Он дернулся, словно к его желтому уху поднесли электроды, голова сильней погрузилась в куртку:
— А… это… вам… — по кольцу?
— По кольцу, по кольцу… — устало вздохнула Марина, брезгливо разглядывая шофера — старого и беспомощного, жалкого и суетливого в своей убого-ущербной похотливости…
Дядя Володя еще несколько раз приезжал к ним, оставаясь на ночь и она снова все видела, засыпая только под утро.

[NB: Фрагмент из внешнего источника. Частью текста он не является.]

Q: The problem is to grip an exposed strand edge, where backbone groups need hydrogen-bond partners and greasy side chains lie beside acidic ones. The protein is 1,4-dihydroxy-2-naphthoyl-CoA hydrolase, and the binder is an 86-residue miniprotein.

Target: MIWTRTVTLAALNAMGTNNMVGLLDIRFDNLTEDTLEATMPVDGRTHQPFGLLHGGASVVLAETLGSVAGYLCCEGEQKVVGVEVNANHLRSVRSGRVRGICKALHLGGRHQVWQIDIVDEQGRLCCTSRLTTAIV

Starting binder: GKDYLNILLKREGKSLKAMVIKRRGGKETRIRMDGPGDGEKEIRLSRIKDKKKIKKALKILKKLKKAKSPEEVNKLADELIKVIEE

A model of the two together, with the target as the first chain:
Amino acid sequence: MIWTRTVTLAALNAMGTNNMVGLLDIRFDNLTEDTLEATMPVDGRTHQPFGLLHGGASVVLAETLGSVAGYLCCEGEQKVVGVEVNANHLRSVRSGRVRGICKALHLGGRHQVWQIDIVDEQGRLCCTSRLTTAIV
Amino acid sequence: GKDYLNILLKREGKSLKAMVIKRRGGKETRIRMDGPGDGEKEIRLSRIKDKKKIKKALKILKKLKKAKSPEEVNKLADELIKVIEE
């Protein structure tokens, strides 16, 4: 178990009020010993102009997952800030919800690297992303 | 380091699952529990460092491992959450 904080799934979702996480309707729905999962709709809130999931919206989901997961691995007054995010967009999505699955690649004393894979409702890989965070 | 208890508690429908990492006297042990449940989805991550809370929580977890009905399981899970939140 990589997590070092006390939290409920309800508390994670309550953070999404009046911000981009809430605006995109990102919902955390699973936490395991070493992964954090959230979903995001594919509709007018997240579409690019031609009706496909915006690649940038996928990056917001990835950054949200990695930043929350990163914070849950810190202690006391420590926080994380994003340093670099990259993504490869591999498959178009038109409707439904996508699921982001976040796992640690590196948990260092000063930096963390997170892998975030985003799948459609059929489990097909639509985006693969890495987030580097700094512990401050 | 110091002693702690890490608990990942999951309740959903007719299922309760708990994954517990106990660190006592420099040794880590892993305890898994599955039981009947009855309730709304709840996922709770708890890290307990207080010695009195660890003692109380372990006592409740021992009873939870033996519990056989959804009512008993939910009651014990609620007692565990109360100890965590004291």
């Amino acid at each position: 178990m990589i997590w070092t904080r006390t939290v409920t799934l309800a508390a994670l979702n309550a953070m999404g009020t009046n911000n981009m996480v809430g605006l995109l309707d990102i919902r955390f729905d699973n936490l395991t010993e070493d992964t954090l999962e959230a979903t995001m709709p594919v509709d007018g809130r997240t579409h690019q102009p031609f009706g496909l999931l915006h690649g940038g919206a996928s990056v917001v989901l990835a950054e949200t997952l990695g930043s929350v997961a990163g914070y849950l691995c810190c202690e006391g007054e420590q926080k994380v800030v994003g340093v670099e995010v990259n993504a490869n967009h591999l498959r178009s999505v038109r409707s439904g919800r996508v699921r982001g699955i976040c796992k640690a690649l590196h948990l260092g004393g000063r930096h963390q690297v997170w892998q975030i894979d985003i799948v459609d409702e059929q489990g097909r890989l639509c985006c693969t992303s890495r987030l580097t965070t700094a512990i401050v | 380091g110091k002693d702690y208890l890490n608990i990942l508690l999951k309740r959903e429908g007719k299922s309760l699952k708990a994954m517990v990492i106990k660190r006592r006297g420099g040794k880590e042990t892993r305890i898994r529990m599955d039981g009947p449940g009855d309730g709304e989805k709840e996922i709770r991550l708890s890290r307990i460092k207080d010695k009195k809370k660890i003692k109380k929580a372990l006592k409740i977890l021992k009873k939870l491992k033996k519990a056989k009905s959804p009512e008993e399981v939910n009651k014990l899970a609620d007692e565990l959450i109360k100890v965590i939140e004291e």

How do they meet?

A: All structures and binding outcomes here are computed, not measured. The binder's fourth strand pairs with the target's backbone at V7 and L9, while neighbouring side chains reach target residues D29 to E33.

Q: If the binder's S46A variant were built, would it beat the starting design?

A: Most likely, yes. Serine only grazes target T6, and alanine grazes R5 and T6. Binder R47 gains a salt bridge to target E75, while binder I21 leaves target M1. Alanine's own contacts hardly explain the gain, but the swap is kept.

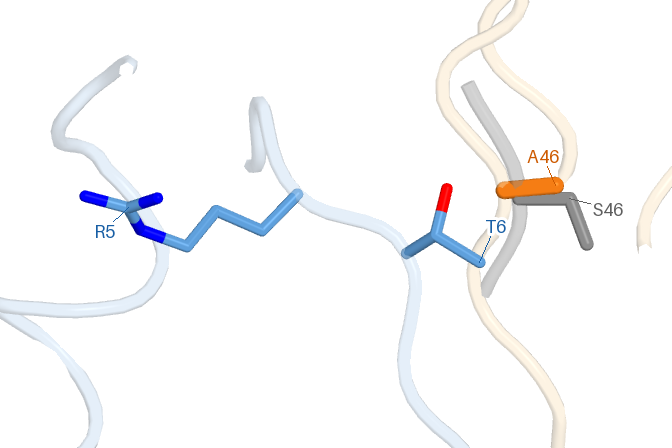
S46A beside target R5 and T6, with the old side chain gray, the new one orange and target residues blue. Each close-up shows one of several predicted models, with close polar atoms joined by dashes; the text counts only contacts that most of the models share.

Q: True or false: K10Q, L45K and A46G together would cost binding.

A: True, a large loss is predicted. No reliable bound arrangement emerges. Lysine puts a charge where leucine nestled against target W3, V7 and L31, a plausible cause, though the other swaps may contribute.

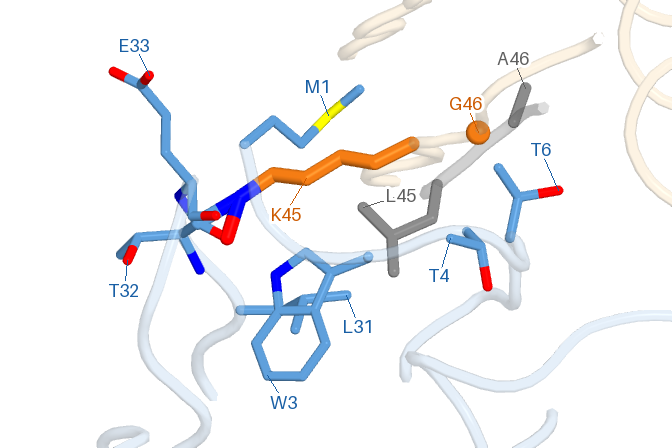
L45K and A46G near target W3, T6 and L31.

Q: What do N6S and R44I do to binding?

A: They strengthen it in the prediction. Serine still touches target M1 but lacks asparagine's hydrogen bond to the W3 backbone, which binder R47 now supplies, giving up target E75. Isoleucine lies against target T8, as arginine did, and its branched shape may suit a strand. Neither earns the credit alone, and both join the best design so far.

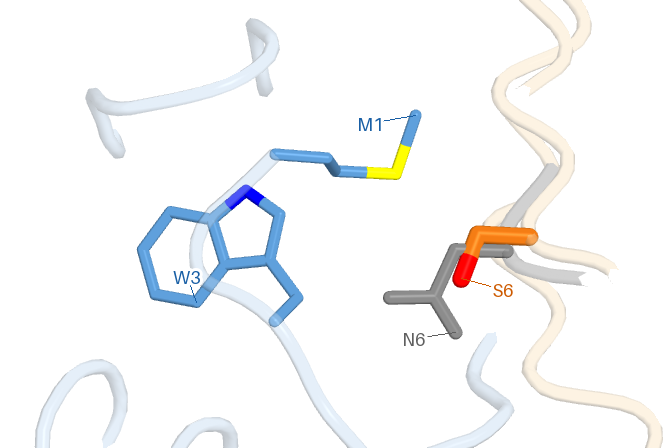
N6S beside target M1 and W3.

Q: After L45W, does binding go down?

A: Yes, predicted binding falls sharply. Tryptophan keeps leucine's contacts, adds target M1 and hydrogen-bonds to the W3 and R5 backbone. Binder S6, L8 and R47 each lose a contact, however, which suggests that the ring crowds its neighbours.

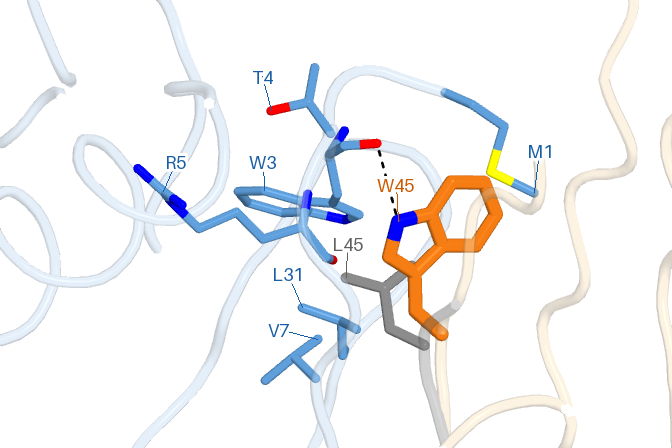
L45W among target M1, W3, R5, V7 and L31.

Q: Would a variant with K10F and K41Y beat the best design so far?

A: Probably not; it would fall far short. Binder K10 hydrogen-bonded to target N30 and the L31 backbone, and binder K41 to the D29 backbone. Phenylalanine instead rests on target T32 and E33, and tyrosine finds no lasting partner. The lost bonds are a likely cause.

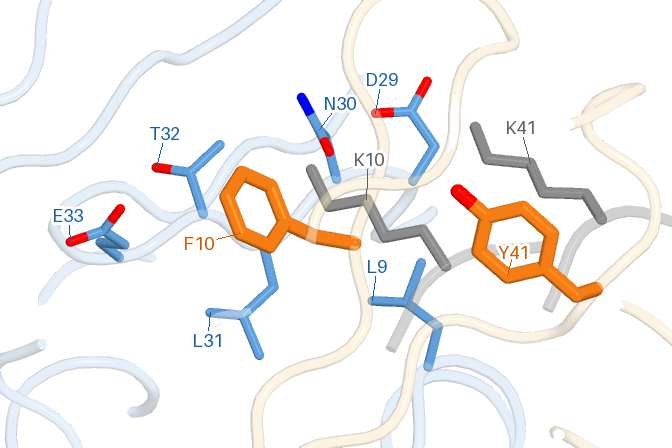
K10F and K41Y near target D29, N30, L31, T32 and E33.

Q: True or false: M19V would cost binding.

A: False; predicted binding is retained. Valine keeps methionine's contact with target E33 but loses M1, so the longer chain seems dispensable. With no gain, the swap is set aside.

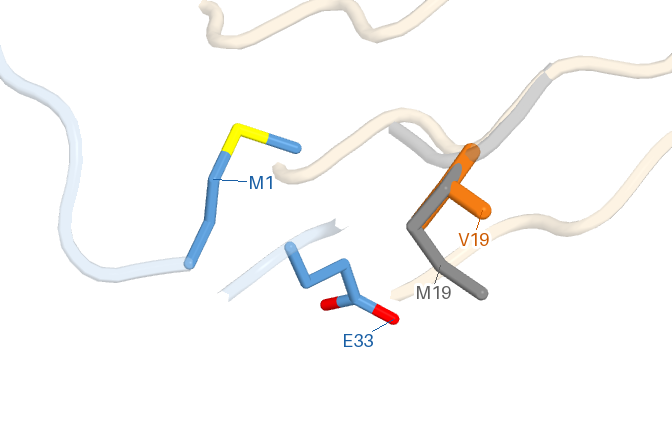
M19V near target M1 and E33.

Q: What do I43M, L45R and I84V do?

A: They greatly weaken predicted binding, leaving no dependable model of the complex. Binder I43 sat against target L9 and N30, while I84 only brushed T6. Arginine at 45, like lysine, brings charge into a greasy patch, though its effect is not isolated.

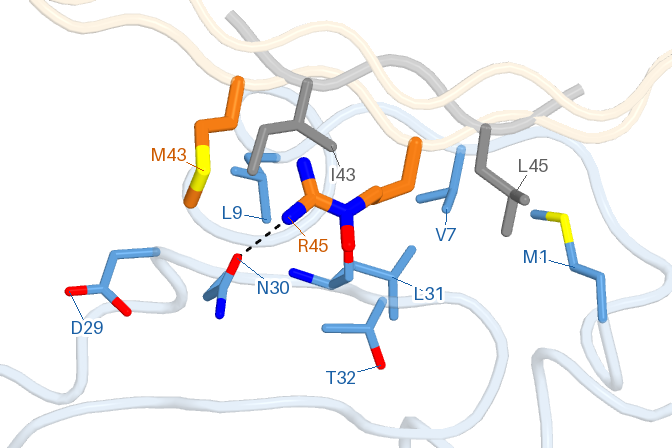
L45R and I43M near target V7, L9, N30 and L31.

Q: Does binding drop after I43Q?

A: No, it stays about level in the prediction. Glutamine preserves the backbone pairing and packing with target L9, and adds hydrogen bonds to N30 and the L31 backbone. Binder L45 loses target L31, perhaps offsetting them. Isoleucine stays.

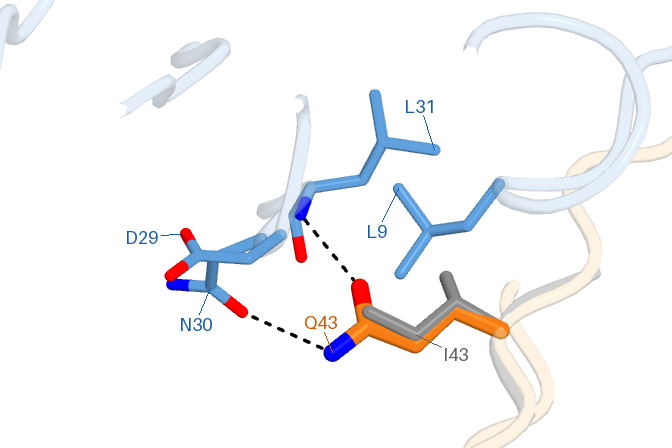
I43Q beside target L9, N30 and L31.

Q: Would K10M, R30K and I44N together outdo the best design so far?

В эти ночи ей снились яркие цветные сны, в которых ее трогали между ног громко орущие ватаги ребят и девочек, а она, оцепенев от страха и стыда, плакала навзрыд. Иногда сны были сложнее, — она видела взрослых, подсматривала за ними, когда они мылись в просторных, залитых светом ваннах, они смеялись, раздвигая ноги и показывая друг другу что-то черное и мокрое. Потом они, заметив ее, с криками выскакивали из воды, гонялись, ловили, привязывали к кровати и, сладко посмеиваясь, били широкими ремнями. Ремни свистели, взрослые смеялись, изредка трогая Марину между ног, она плакала от мучительной сладости и бесстыдства.
Однажды, после бессонной ночи она сидела в туалете и услыхала утренний разговор соседок на кухне.